There’s a buzzing noise in my head that won’t go away. It’s there all day, bugging me and crackling, crunching and ripping at my brain, and it’s making my waking hours a misery. It’s not tinnitus, it’s not a bee in my ear, and I’m not going mad. It’s worse than itching.
It’s Velcro. Every five minutes somebody somewhere is ripping it in front of me. Mothers come up to the till in my shop and rip open the Velcro fastenings on their buggies, reach for their Velcro wallets that are bristling inside their crrrrrrrrrrrrrrrip handbags, woopsie baby’s taken her shoe off - whaddayaknow it’s a Velcro shoe fastening - let’s put that shoe back on properly, oopsie not quite tight enough, do it again, that’s better. I can’t even get away from it in the park. When it’s raining, Ma’s raincoat comes out and unfortunately for me, she keeps the poo bags in her pockets - guess how they’re shielded from the rain. Sometimes my lead gets caught up on the stuff from her cuffs. When she pulls my lead free I can feel my neck splitting apart. Even my babies have Velcro shoes; there’s no other option in Clarks apparently. It seems the western world is now buzzing with the sound of little children in buggies crrrripping at shoe straps. Park gate railings all over Oxfordshire act as lost and found adverts for single, abandoned baby shoes* and bear witness to the shortcomings of Velcro… it’s a modern phenomenon that Mr Georges de Mestral, with his hook and loop system, has a lot to answer for. I say bring back buckles; they’re sweet and babyish, they’re much harder for little hands to unlock and above all, they’re quiet. Velcro has its place in society, with the elderly and the infirm, but for the good of humanity and for my personal sanity, I want to reclaim the zip, the popper, the button and the buckle. Let’s send Velcro back to where it belongs - with the beige age.

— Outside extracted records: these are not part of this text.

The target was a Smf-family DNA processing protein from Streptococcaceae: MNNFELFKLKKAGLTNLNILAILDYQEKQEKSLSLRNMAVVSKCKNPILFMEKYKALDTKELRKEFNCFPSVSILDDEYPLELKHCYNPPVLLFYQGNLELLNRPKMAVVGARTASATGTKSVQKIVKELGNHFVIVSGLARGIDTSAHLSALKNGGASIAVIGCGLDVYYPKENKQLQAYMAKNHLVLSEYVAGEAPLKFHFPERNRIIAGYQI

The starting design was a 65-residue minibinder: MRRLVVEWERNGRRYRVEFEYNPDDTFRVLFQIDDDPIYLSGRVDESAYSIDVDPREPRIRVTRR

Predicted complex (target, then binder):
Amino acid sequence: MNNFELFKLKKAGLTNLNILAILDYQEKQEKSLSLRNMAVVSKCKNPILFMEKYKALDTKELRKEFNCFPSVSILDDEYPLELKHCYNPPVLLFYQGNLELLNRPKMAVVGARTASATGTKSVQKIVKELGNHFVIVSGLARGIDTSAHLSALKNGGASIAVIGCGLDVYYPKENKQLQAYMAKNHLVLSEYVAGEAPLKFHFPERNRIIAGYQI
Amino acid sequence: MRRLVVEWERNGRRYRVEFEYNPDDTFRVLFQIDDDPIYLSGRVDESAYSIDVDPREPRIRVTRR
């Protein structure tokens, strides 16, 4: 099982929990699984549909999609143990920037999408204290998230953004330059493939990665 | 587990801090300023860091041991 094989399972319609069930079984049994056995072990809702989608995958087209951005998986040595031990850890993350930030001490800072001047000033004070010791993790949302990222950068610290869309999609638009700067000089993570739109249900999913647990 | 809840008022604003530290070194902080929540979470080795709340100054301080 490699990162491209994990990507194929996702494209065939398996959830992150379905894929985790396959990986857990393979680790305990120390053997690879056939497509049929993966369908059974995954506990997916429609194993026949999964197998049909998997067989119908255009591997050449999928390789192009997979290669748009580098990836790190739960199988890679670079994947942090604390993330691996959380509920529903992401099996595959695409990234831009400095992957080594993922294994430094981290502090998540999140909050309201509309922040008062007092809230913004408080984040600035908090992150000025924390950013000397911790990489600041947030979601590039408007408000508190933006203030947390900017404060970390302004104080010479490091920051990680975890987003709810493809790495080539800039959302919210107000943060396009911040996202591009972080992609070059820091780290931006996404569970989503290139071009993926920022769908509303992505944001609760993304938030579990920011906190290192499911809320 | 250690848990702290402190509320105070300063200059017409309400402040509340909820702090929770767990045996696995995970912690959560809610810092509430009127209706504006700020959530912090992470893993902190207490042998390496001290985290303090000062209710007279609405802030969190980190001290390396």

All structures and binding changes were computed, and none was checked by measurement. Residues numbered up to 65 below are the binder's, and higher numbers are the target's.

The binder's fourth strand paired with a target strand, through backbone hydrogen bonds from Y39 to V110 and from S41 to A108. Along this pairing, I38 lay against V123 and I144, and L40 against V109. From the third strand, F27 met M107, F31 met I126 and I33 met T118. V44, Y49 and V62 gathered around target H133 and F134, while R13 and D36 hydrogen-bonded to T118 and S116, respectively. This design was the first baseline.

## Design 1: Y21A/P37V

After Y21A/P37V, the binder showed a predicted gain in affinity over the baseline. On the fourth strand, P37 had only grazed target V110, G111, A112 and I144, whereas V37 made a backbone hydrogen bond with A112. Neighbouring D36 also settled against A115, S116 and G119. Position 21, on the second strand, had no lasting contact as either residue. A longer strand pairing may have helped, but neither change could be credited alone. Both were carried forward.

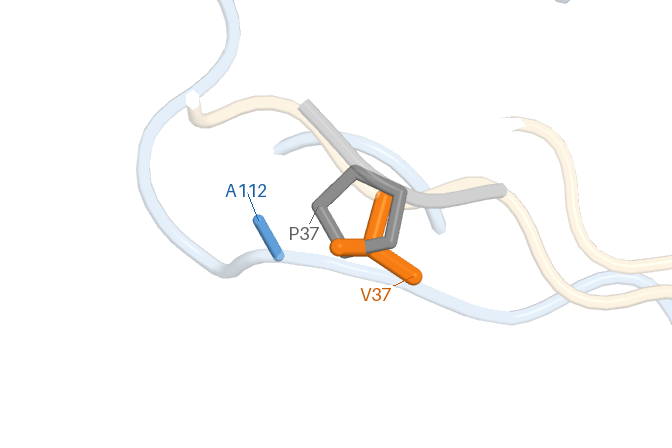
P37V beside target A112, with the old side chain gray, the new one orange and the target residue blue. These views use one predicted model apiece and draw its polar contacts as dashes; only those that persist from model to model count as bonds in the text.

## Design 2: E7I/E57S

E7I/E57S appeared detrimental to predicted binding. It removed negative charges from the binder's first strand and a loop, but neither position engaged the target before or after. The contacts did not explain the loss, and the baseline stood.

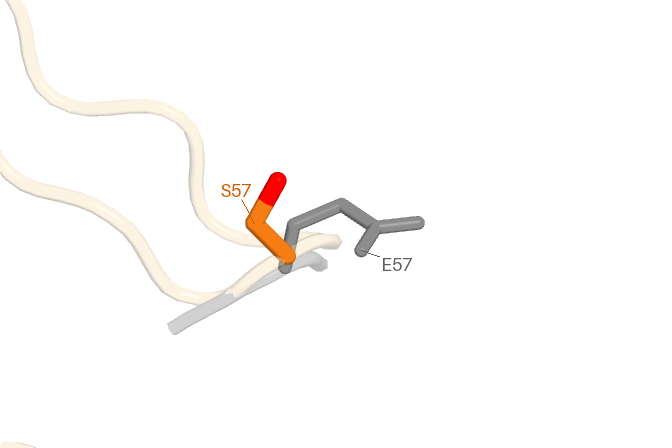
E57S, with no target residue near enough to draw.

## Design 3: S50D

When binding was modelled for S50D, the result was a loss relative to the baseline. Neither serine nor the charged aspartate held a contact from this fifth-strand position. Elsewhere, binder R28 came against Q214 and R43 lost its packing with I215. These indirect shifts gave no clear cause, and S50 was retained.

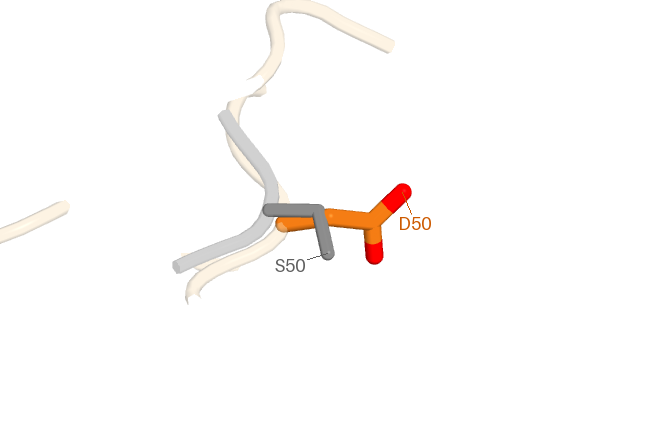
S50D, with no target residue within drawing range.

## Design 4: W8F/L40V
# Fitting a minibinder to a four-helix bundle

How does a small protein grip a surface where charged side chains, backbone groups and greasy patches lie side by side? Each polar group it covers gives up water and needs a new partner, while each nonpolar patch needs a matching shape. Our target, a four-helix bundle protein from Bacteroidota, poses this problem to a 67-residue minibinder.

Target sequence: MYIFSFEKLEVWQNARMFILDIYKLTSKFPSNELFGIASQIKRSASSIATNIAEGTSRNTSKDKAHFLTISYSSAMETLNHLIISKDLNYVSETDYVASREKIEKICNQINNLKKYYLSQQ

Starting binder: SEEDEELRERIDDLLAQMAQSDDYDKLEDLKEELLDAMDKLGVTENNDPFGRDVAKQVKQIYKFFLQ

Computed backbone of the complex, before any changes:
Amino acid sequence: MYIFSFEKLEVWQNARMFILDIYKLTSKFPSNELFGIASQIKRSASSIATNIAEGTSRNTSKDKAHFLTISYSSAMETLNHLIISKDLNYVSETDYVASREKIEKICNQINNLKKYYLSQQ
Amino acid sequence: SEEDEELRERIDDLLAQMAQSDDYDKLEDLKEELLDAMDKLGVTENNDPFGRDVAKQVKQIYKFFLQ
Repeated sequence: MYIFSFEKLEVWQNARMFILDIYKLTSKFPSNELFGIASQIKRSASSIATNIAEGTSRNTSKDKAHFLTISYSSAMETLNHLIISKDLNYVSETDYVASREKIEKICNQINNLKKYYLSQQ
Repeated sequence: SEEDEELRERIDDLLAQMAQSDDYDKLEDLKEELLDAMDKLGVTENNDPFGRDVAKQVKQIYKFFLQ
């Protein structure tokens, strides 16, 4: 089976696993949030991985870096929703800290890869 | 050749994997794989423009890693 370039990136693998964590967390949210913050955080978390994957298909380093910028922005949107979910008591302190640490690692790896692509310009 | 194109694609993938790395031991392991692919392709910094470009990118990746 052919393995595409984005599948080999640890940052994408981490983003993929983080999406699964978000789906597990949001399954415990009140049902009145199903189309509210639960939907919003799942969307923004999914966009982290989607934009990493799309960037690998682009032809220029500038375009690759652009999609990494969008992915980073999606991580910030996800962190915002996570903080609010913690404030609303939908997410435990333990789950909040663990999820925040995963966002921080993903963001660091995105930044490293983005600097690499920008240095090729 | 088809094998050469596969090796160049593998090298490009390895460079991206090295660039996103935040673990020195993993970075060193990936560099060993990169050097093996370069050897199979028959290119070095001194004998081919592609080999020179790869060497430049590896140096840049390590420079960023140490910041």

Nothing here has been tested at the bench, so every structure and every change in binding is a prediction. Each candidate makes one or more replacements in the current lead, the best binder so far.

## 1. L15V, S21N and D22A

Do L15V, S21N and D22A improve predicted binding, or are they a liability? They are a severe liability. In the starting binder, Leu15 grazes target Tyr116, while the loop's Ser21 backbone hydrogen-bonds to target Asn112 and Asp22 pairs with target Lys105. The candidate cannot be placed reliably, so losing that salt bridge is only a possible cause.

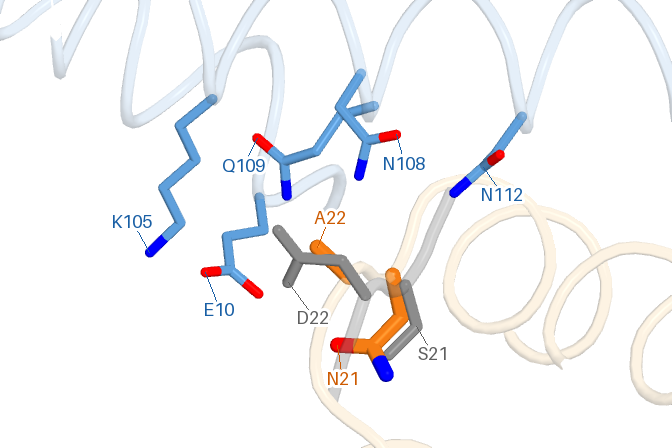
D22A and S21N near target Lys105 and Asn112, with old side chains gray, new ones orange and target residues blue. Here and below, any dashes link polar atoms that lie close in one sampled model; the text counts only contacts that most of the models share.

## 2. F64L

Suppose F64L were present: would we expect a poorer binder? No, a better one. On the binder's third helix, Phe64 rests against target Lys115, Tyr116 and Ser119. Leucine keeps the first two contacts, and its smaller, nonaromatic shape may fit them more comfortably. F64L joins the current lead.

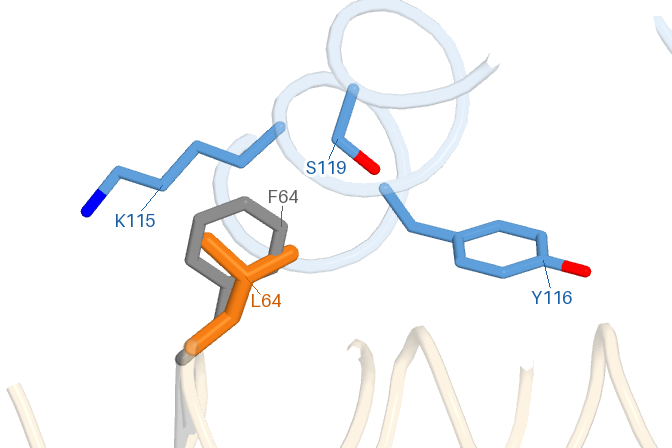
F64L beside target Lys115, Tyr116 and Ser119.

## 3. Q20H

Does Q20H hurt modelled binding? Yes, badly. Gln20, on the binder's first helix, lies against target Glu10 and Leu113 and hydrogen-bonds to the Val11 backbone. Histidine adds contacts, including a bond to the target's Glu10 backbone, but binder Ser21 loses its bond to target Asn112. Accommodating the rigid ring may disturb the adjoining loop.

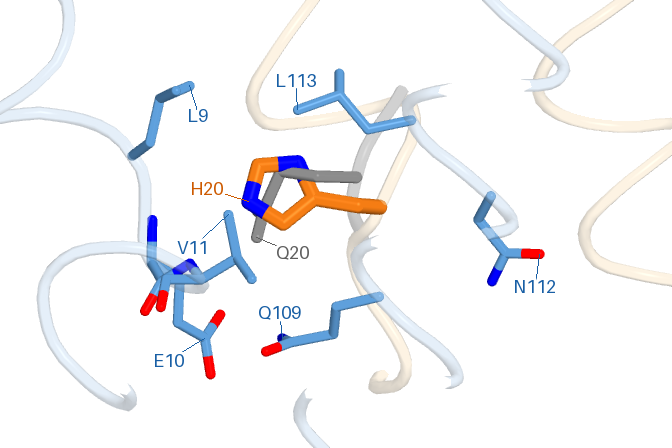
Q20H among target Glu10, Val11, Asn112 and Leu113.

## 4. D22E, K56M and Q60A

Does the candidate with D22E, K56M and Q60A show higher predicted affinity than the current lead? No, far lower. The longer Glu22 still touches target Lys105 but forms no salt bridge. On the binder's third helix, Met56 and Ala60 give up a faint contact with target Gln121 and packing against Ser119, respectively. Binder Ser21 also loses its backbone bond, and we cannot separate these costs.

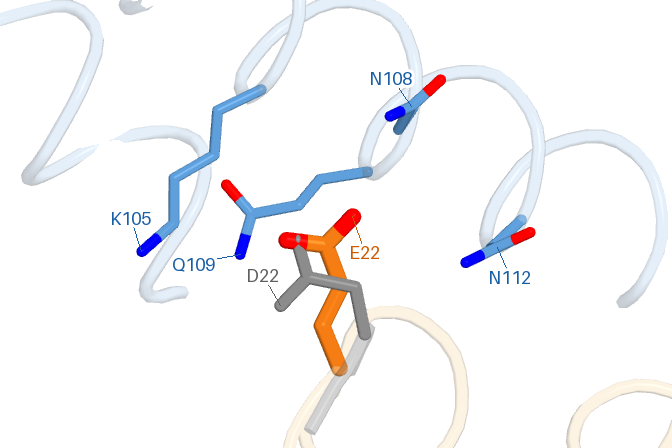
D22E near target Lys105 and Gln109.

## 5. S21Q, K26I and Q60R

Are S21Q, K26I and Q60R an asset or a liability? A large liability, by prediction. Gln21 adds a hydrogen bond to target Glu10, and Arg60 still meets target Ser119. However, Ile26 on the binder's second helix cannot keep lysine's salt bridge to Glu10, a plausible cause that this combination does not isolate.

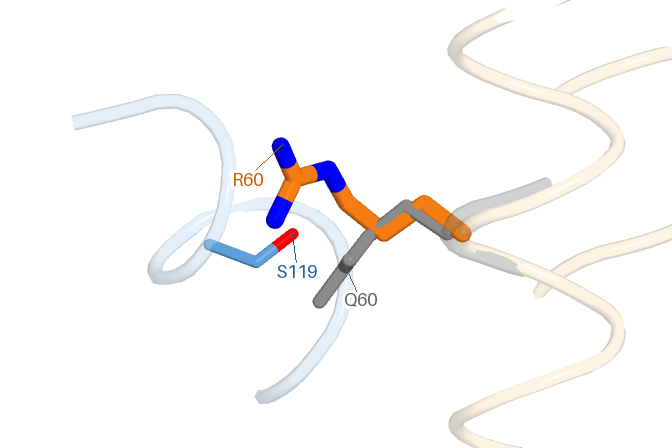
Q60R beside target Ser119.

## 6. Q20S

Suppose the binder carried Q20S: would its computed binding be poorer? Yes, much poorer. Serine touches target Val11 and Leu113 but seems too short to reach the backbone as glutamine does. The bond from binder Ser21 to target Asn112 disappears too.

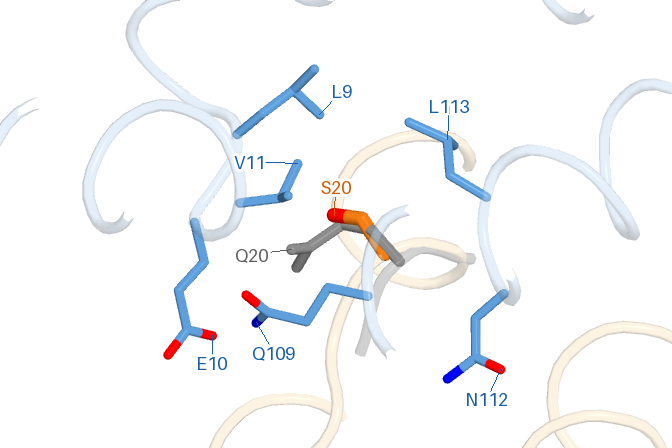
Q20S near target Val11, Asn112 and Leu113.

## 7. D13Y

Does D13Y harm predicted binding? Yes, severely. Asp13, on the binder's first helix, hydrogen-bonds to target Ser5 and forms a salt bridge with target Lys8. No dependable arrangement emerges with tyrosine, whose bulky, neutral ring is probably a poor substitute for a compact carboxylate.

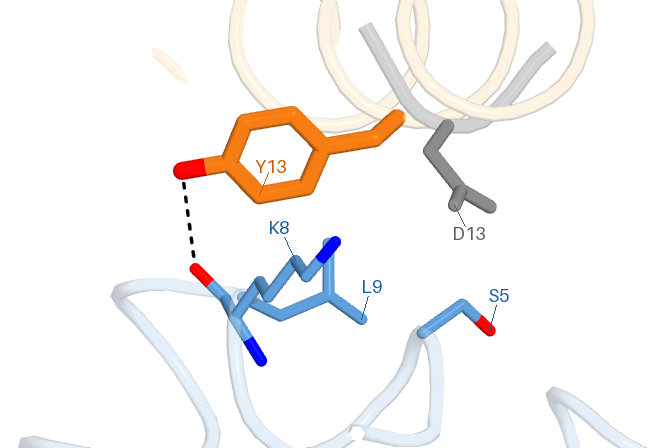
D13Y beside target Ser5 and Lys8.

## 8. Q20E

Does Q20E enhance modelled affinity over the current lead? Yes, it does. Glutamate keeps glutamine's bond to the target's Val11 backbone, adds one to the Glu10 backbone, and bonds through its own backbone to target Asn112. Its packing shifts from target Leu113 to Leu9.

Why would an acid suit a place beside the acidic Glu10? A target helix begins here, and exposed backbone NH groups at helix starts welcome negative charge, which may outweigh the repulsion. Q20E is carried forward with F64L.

As for me, well I’m having the worst day of my life so far. My morning walk consisted of sitting in the park whilst Ma chatted away with my friend Molly’s mum, Maria for 25 minutes about something or other I don’t know - I think Maria mentioned her cat got run over and she had a car crash all within a couple of days. Molly and I sat there and scratched until the old dears had finished wittering, and then I got frogmarched to the vets where I was man-handled by yet another lady vet. As soon I saw her pull a latex glove out of a tissue box I knew it was bad news. Ma cradled my head to her body to calm me but frankly it just made the situation worse. I don’t want to go into details because I’m still a bit sore, but suffice it to say I have an internal infection for which I’m on more flicking drugs for the next fortnight.
The icing on the cake occurred on the way back to the shop, when I nearly spoilt myself on the pavement, on account of my earlier non-walk in the park. Ma managed to drag my sorry behind down an alleyway where I was able to find relief amongst some shingle, but the humiliation is still with me.
On a positive note, the day can only get better.
*By the way, if anyone comes across a red suede shoe for the right foot from Clarks, size 3G, hardly worn with Velcro fastening, in the vicinity of Cowley Retail Park, please let me know.